Mr. and Mrs. Havercamp are back.  My 80 and change dad and 70 and change mom are going to try Tobacco Road.  Their reviews are actually quite instructive because they give you a glimpse into what the average American golfer thinks...they're  a great litmus test.  They loved "The Hideout" by KBM and had a great time at Caledonia, but best of all, their off the cuff analysis and candid delivery make for some humorous moments:

Mom on Caledonia:  "Tell Furry Fozler I said make the par-3s shorter."

Dad on 18 at caledonia:  "You hit a big drive, then you hit it in the water."

So step right up and place your bets.  Two ordinary American golfers who have played all their lives, traveled to Myrtle and Hilton Head, played resort golf, and have only played one strantz course - caledonia - are headed to tobacco road.  What do you think the reaction will be?  Love it?  hate it?  Take it in stride?  Think its crazy?  Never asking me for a recommendation again?

My guess:  Dad will be impressed.  He'll say he never seen anything like it before.  He'll say it's too hard and that a couple of times he couldn't figure out where to go.  But he'll say there were a lot of great holes.  He'll love the greens.  he won't be fazed by the blind shots - we both grew up on blind shots - and he won't be fazed by the green contours either.  he thinks those tings are part of golf and that their not unfair.  They'll have more of a problem with the size and depth of the bunkers.  But I think he'll be impressed and have a favorable response.  I don;t think he could play it every day, but I think he's open-minded enough to take it in stride.

Mom might freak.  Start with "I've never seen anything like it."  Then, if she gets in the mumble tank, she'll curse me.  If she plays well, she'll say it was spectacular.  Even though she's played a lot of REALLY hard golf courses, I think Tobacco Road could intimidate her.  I'm gonna prepare her by saying "just pretend you're playing the Monster."  (Concord Golf Club...we vacationed there every year for many years when it was open.)  That will at least prepare her for the difficulty.  The bunkers could be too much for her.  She'll love 15, the par-3.

By the way, they're also playing Pine Needles one day, just to counter balance things.

What do you guys think?  What is the "Average American Golfer" - someone who isn't a casual player, but a devoted player, gonna think of Tobacco Road?

Jeff_Mingay

  • Karma: +0/-0
Jay,

I'm a fan of Tobacco Road and recommended the course to a group of friends traveling to the Pinehurst area a couple years ago.
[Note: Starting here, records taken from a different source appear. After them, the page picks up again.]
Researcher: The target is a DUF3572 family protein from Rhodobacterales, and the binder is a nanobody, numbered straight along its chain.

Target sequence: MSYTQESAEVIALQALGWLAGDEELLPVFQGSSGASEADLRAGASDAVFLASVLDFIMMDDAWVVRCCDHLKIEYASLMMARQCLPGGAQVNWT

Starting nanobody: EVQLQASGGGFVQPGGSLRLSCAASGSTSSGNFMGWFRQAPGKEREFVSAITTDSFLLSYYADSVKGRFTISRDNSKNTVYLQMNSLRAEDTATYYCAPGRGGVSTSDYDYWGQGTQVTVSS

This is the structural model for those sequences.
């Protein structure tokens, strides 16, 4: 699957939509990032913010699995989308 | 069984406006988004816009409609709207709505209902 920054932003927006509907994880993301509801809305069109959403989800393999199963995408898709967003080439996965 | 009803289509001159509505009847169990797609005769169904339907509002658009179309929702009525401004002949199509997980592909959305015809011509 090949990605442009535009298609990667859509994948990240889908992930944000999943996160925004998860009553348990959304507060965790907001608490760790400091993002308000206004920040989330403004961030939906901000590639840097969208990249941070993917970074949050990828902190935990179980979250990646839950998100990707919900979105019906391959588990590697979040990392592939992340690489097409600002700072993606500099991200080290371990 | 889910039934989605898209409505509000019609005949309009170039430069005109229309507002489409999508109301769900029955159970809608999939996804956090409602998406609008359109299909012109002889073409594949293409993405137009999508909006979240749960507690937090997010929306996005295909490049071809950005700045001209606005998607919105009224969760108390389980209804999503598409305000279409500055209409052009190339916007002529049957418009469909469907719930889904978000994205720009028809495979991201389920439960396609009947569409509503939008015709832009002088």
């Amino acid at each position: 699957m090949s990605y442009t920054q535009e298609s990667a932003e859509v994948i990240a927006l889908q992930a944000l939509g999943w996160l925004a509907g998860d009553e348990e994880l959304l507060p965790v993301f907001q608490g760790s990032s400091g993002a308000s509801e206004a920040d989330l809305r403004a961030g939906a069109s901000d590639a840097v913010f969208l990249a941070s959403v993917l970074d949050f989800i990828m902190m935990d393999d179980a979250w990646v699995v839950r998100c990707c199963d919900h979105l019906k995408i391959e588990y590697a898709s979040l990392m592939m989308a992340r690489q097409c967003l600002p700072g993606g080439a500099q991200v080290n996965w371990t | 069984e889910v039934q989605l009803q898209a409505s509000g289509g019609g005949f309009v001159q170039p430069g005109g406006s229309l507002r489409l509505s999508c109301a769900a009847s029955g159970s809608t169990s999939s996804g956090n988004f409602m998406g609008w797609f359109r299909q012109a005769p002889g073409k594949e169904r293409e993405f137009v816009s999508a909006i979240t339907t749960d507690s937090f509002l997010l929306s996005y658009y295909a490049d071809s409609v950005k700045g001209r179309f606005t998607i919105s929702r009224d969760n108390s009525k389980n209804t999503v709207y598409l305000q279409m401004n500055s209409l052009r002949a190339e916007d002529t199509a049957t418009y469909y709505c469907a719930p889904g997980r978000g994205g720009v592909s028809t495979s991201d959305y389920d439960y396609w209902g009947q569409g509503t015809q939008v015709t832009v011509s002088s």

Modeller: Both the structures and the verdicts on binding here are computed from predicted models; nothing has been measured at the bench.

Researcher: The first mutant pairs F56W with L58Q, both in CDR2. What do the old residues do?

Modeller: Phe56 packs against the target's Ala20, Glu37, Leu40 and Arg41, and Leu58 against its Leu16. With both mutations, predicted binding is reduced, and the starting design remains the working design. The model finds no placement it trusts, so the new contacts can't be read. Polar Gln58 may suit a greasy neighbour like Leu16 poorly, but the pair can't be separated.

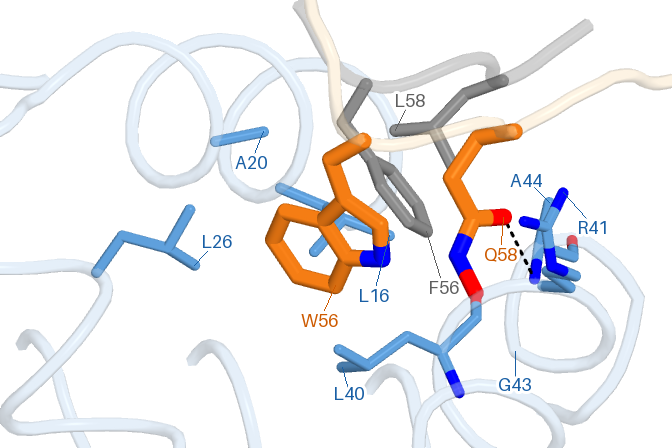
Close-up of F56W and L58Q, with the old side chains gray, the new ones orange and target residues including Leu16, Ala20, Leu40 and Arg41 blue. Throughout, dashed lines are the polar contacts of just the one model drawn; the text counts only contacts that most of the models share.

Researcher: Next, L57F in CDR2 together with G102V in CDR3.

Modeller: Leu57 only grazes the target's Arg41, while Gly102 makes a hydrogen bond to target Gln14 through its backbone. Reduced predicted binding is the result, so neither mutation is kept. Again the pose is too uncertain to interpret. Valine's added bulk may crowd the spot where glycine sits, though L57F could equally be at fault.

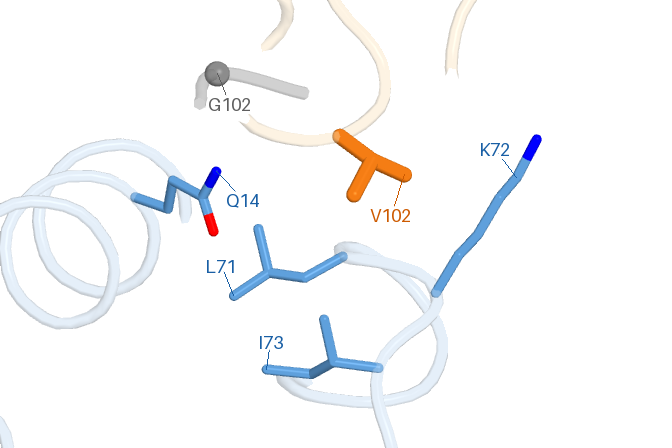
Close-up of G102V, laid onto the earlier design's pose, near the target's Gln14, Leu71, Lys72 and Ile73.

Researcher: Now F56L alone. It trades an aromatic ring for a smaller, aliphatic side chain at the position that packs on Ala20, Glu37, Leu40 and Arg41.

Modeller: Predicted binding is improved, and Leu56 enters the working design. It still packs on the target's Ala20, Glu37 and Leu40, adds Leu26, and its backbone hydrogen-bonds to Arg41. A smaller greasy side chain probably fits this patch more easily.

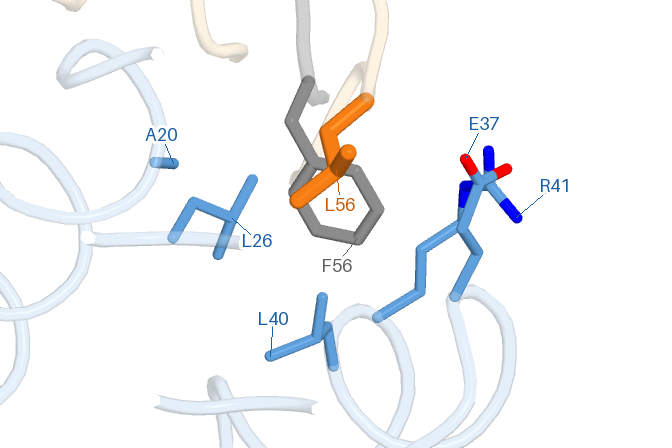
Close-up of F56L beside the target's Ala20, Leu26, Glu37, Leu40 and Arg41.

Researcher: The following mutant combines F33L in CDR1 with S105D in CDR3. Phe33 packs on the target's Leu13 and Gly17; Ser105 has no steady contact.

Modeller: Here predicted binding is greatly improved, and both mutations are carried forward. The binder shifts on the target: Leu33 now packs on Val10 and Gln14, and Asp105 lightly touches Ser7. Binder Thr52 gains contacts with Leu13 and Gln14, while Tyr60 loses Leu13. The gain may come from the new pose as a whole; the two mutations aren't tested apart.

If I recall correctly, the foursome was split. Two loved the course. Two disliked it, very much.

Tobacco Road is definitely polarizing. You either love it, or hate it. So are many of the world's very best courses. 

I don't know what your parents will think. But they're up for an adventure, either way!
jeffmingay.com

Kyle Harris

If a septuagenarian is the average American golfer, I must be playing golf with a lot of outliers.

Jay Flemma

...it was voted most adventurous course in America, Jeff, you have that nailed down.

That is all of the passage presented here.